Being that most of the people I used to hang out with were either absent or went home early to take care of their infants, I spent most the night with people that I never hung out with much at all in high school. After the bar, we headed to Adam Walter's house for some pizza, beer, beer pong, flip cup and weed. Whatever resemblance our reunion had to an adult gathering was quickly lost. Adam is going through a divorce right now and although his wife and kids were [obviously] absent, the signs of them were everywhere: photographs, kid's drawings, safety plugs for electrical outlets and toys everywhere. I have to admit that it was a bit surreal to be throwing ping pong balls into plastic cups filled with beer in the middle of this environment, though admittedly, the beer was Leffe. Too drunk to drive home, I passed out in a bed with 2 other people. When I woke up at 6 AM, I felt bad about leaving a house with quite a bit of pizza, beer and puke on different parts of the floor for Adam to clean up, but I wouldn't have even know where to start.



To me this all brings about the question of how you really know someone. I haven't seen most of these people in 15 years. They weren't there for everything that's happened in my adult life: college, careers, relationships coming and going, moving from place to place. And I haven't seen what has happened in their lives either. I wasn't their at their college graduations, when they passed their medical school board exams, at their weddings or when their kids were born. But do we know each other any less? Maybe we are a product of all our experiences. Maybe we continue to grow as we get older like magnificent trees. But maybe we begin our lives as wonderfully pure beings, slowly peeling away like the layers of an onion, until nothing is left but tears.
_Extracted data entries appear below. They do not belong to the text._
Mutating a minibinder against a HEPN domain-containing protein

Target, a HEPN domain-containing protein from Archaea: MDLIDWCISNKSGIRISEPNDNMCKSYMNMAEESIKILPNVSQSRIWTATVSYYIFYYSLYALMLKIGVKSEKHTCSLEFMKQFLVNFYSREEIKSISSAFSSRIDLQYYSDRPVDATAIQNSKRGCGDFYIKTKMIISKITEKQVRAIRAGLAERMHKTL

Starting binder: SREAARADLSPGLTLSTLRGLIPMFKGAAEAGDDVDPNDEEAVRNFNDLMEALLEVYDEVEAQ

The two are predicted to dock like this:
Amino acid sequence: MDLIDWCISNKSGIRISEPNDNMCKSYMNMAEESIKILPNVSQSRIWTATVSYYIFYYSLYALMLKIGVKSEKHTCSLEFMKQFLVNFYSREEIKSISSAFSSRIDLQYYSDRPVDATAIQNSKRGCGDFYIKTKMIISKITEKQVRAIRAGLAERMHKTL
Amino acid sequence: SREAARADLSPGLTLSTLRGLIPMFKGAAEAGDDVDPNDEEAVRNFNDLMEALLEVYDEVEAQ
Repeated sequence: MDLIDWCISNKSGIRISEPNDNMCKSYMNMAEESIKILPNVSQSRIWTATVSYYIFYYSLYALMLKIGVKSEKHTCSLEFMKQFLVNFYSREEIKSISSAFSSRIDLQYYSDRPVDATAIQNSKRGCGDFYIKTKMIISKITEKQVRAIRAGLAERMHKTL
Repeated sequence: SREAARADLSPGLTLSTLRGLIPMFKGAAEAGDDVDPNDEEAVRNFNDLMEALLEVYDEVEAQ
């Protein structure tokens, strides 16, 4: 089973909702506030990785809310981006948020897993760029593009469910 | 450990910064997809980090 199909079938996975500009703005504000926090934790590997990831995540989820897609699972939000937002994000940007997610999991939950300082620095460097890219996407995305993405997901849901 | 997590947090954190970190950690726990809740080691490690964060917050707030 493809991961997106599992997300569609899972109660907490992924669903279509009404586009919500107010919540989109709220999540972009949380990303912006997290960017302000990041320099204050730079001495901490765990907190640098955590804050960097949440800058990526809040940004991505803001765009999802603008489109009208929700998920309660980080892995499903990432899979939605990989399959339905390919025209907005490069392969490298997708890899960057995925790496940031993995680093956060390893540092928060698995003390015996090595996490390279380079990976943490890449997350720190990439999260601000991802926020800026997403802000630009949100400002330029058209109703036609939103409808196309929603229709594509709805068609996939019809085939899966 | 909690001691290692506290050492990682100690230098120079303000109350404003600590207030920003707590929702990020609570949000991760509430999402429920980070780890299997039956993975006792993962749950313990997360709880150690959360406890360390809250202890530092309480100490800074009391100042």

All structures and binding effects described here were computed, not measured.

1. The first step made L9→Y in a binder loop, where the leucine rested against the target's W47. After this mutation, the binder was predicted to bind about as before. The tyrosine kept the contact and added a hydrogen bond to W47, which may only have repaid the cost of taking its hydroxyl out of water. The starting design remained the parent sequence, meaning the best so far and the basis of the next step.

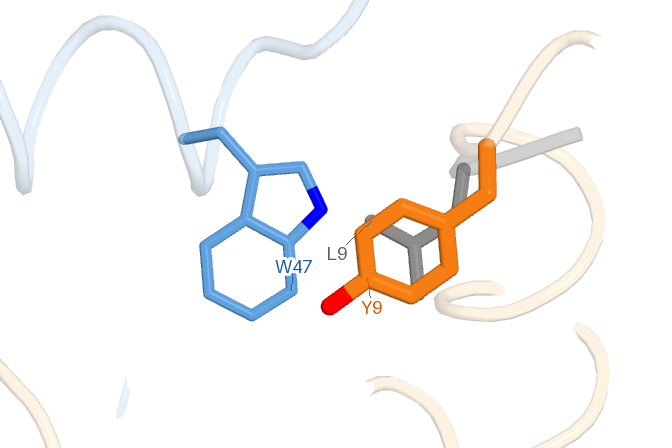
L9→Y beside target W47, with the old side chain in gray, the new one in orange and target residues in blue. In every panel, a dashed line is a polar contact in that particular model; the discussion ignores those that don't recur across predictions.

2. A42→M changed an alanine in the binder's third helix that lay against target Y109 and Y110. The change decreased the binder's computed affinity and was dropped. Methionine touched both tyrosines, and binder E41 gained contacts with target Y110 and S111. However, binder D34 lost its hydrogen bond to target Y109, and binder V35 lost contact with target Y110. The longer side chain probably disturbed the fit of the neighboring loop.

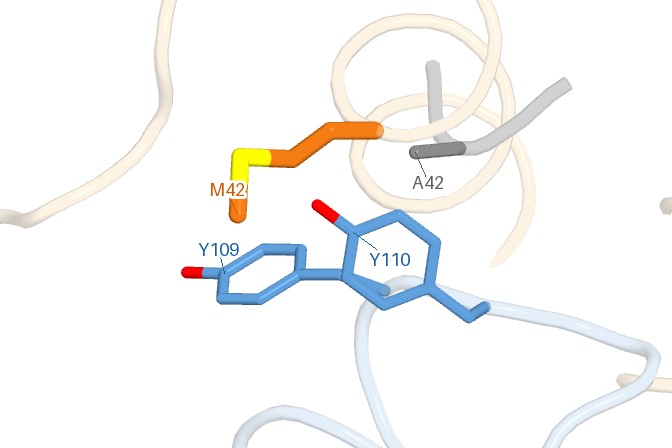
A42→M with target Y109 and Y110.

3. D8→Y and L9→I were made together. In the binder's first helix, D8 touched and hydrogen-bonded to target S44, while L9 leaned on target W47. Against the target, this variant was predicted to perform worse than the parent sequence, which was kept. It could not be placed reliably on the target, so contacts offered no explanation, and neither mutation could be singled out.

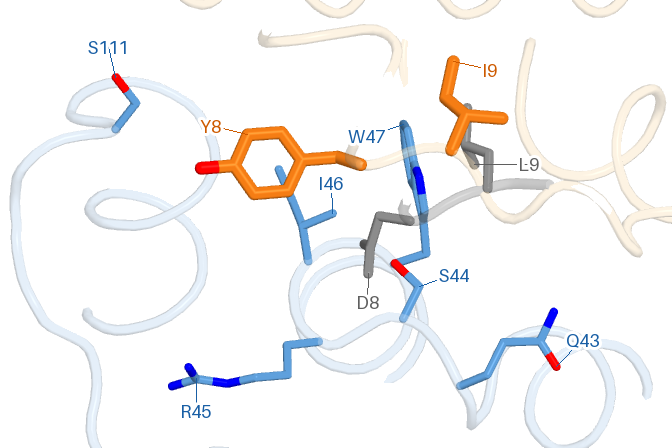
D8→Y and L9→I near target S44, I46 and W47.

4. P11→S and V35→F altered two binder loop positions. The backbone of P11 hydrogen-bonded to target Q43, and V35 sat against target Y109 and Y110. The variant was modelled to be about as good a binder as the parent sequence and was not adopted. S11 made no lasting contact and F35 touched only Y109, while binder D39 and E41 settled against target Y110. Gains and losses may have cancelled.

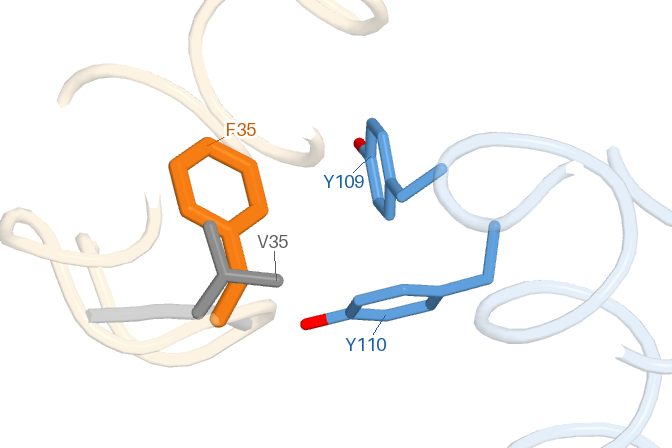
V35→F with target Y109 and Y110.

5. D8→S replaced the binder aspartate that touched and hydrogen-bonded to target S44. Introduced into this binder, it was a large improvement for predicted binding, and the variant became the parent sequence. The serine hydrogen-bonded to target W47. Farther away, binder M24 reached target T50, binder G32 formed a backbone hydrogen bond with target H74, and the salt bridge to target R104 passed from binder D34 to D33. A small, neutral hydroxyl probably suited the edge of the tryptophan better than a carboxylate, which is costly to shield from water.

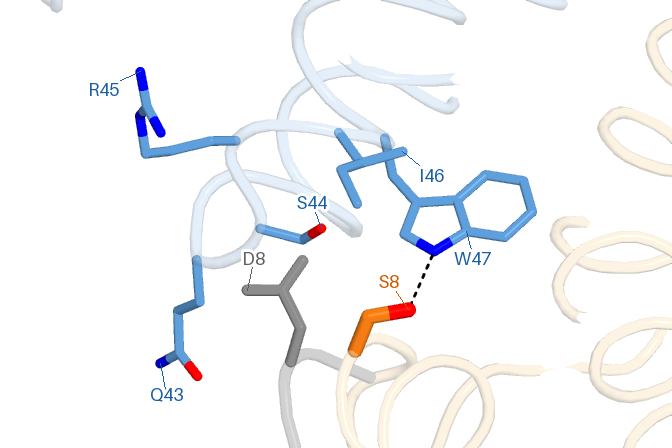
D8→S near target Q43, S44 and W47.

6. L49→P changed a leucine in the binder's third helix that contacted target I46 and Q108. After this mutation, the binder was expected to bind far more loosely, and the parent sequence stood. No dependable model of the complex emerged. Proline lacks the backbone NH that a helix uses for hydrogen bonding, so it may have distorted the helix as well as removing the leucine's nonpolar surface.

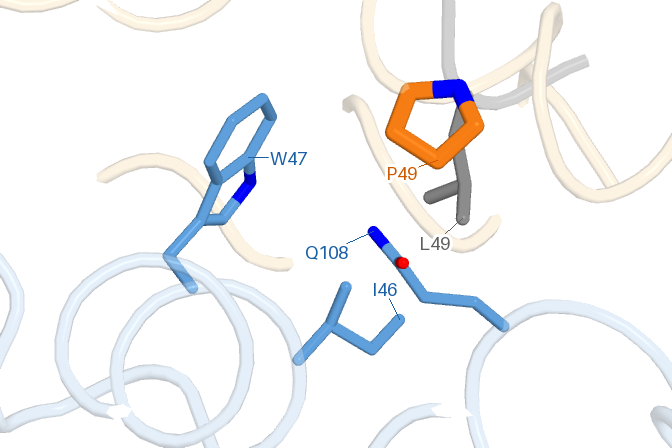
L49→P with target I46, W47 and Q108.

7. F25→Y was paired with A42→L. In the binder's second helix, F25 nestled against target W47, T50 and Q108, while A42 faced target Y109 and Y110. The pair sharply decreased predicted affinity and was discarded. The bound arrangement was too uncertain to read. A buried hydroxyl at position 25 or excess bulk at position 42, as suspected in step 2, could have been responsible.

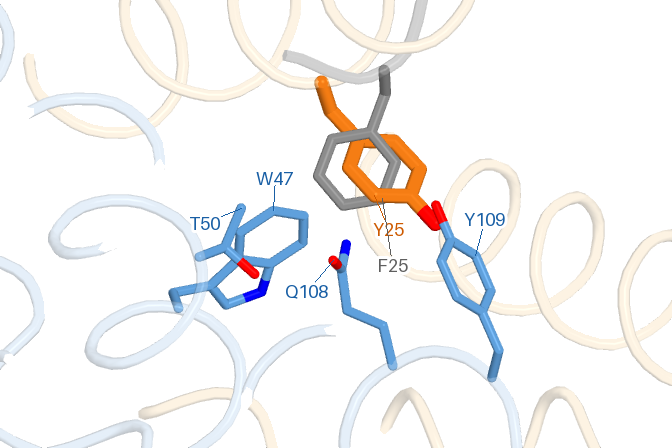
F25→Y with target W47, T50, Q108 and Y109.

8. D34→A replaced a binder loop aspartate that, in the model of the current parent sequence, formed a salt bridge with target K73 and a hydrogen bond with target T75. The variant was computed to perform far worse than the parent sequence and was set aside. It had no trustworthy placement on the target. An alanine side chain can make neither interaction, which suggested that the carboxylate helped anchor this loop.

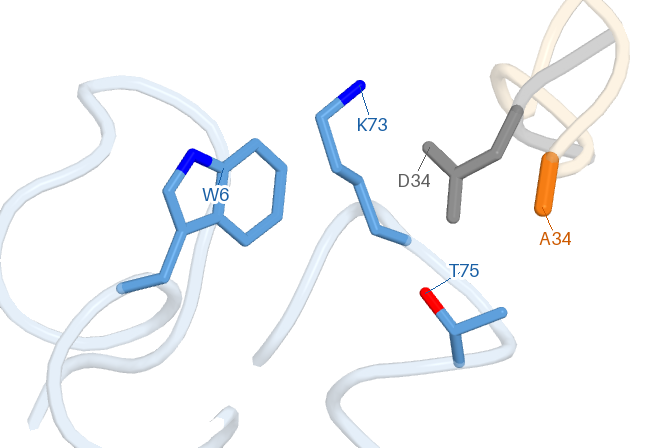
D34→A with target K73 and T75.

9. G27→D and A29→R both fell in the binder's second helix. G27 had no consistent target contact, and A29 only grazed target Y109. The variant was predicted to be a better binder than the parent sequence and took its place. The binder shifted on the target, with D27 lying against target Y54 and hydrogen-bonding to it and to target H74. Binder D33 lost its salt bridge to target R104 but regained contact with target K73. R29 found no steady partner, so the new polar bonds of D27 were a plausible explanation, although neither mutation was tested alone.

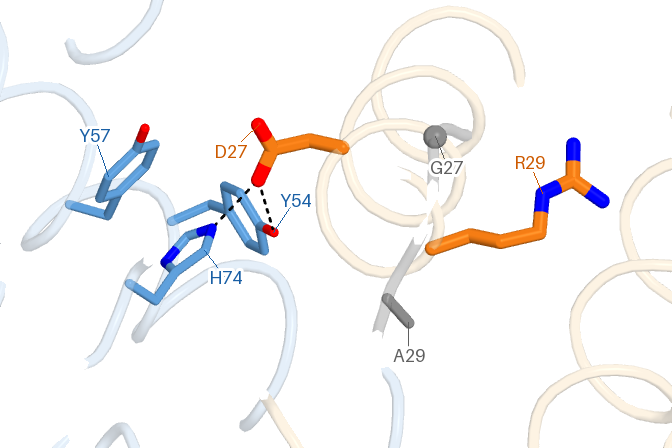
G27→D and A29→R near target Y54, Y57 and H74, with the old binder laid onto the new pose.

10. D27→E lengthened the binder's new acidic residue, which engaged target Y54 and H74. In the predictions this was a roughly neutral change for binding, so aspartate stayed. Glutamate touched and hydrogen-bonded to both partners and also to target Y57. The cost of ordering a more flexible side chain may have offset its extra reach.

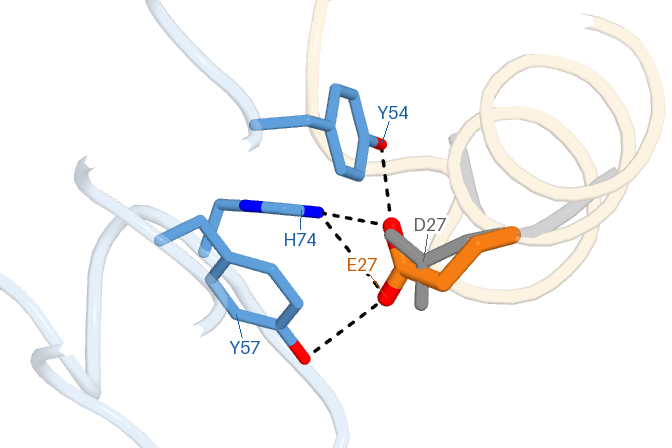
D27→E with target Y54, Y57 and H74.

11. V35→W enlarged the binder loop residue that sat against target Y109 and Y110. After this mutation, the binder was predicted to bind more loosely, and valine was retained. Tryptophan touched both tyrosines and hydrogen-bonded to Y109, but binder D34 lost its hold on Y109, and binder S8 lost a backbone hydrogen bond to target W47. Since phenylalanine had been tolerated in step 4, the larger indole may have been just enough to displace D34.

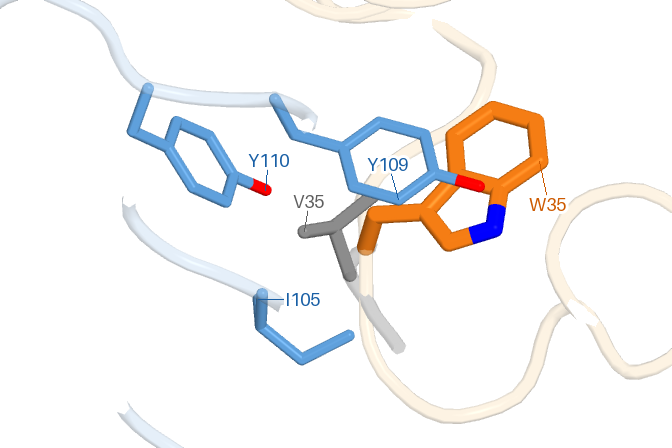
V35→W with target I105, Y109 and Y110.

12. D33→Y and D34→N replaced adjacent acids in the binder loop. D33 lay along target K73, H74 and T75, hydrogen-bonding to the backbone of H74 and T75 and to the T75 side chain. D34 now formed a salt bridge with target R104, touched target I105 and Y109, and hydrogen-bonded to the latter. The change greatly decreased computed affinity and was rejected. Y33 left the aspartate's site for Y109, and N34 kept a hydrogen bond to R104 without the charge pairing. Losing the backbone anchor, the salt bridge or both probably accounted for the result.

Maybe the ones who knew us as children are really the ones who know us best; before we had traveled so far down our path of decline and decay. Before we lost all innocence. Before we became so cynical that we no longer knew what we believe, or if we believed anything at all.

Or maybe it is both. Maybe we are what we were, what we are now and what we will be all at once. Those that knew us as children and adults do indeed have a more complete picture, even if they only see a brief snapshot every five years because they can put that picture in context.

Unfortunately no one can see the people we have not yet become... or what we will never become.